P. Fredy Peña T., ssp
Una vez más la curación de Jesús a un leproso es testimonio de la fe confiada en alguien que ha sufrido y ha sido excluido. En tiempos de Jesús, los enfermos, los endemoniados y los leprosos no eran aceptados en la vida social y religiosa por considerarlos «impuros». A su vez, los sacerdotes controlaban ese código de la pureza y determinaban quiénes tenían acceso a Dios. Ante eso, el leproso va donde Jesús y reconoce en él el poder que lo puede sacar de su marginación.
El leproso es un impuro mientras dure su patología y está herido en su dimensión física, emocional, mental, social y espiritual. Sin embargo, si hay en él algo que conmueve a Jesús, es la forma de cómo pide: «Si quieres, puedes purificarme». ¡Cuánta humildad y delicadeza!
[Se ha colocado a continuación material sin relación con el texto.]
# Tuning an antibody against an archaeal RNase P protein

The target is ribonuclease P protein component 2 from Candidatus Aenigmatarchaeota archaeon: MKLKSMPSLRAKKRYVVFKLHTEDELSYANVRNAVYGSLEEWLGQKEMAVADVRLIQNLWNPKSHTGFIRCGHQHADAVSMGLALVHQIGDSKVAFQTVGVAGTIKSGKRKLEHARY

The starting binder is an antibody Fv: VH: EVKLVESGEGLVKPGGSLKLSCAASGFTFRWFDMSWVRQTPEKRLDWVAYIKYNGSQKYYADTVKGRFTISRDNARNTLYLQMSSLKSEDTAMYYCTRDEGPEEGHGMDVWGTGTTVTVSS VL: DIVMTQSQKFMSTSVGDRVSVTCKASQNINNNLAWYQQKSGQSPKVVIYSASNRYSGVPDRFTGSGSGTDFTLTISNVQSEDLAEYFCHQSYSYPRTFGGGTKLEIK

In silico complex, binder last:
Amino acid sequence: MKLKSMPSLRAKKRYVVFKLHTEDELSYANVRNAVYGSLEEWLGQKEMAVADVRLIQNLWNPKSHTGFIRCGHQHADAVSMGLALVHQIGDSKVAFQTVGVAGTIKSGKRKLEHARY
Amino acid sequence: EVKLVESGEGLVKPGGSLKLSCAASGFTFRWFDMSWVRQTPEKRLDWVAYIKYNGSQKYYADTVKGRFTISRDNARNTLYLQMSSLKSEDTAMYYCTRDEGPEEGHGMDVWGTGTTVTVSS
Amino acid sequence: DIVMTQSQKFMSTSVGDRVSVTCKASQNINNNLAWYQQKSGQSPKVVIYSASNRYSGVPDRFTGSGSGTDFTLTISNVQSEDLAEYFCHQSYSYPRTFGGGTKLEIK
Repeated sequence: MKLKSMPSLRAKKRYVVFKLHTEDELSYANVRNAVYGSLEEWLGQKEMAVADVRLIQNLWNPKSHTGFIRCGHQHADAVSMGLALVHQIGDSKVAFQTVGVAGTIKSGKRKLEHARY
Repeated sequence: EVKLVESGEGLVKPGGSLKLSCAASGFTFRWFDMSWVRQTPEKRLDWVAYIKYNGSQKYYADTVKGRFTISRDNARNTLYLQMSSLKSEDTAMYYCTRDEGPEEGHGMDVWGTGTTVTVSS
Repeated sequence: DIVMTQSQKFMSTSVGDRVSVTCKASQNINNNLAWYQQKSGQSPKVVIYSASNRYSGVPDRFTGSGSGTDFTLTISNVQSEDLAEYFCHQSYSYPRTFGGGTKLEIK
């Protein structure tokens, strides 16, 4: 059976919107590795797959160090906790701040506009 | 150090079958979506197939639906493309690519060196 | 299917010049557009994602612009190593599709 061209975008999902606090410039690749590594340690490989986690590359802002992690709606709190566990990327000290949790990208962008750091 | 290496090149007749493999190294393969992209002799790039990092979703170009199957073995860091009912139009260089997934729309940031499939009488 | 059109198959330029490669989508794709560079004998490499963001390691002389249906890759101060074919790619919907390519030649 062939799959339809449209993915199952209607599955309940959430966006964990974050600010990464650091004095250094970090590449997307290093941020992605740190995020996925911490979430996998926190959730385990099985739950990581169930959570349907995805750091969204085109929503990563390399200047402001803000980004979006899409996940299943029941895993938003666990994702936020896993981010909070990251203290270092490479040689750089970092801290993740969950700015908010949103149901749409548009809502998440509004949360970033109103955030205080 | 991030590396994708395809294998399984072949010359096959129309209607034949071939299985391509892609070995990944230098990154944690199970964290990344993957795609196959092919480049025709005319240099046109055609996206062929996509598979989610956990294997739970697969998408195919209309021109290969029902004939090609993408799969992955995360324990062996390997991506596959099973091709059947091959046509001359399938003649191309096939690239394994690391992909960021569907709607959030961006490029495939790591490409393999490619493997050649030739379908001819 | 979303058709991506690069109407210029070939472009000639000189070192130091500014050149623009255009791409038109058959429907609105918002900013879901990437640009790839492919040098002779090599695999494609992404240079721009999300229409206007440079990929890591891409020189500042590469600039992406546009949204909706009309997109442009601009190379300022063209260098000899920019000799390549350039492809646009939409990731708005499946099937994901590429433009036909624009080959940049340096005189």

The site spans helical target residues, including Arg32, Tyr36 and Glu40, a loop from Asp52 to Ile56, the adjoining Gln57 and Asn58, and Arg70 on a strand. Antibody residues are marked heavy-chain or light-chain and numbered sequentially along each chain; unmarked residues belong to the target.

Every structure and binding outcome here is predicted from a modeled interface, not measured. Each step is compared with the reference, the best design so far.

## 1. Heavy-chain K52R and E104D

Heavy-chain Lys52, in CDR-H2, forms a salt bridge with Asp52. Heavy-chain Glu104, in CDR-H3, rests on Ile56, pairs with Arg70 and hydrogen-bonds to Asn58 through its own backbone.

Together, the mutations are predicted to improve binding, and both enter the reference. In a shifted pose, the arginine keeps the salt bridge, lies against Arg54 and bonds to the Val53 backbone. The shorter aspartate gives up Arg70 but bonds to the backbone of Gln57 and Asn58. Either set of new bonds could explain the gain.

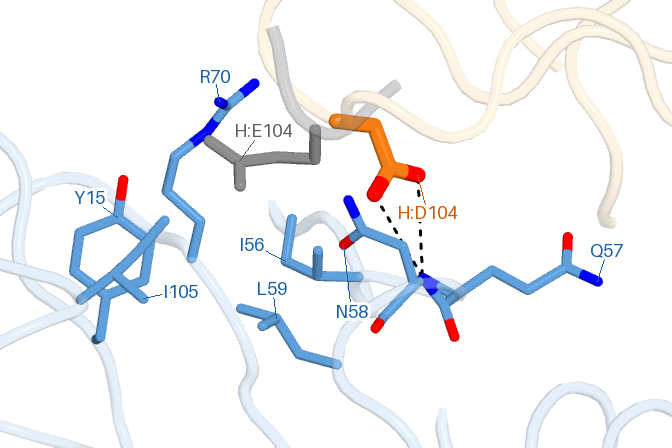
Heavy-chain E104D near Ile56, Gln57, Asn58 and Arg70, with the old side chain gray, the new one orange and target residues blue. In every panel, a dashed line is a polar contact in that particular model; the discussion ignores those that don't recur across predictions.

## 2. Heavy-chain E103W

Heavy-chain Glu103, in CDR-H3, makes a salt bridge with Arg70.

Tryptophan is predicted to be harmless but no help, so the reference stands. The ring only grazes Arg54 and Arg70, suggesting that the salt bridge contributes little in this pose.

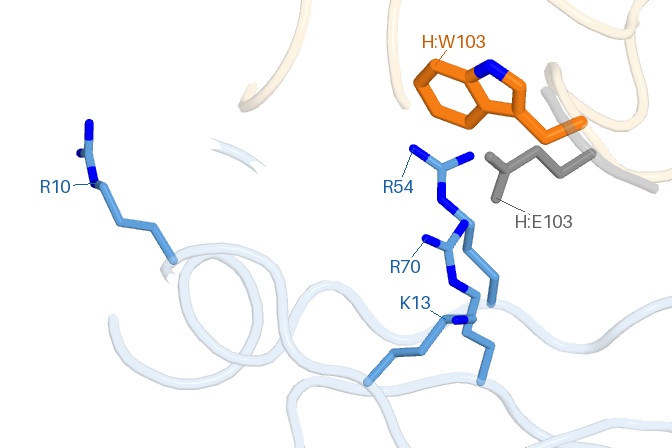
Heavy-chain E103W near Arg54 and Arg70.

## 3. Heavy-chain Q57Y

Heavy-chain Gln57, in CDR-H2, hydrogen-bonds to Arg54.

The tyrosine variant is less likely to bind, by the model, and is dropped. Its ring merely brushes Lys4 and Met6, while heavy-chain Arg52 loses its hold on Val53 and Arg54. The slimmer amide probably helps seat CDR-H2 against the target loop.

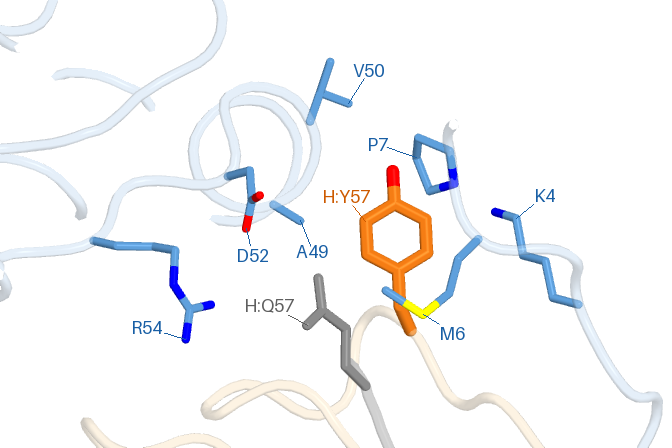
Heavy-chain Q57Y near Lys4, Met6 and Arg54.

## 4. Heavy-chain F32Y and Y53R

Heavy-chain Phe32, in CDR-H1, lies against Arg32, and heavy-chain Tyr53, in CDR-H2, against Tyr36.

Es todo un modelo de cómo ha de ser nuestra oración a Dios, sin exigencias ni condicionamientos. Porque cuando Dios no concede lo que le pedimos, nos deja la sensación de que no nos escucha. Si tan solo pensáramos qué sucede con nuestra fe al descubrir que Dios no siempre nos dará lo que pedimos. Seguramente descubriremos que en la vida de fe no solamente nos mueve «el amor a Dios», sino otros intereses y motivaciones.
Intereses y motivaciones que terminan en conductas que no hablan bien de los miembros de nuestra Iglesia. Quizás las mismas que vio y experimentó el propio leproso. Por eso que «lo quiero, queda purificado» sugiere que el enfermo no es una persona castigada ni puesta a prueba por Dios. El gesto de curación de Jesús nos indica un gran desafío al creyente: la prudencia y el equilibrio entre la fidelidad al Evangelio y la misericordia hacia quien padece sus límites y que no sale de ello, no porque no quiera, sino porque muchas veces no sabe cómo salir.
«Jesús, conmovido, extendió la mano y lo tocó, diciendo: ‘Lo quiero, queda purificado’» (Mc 1, 41).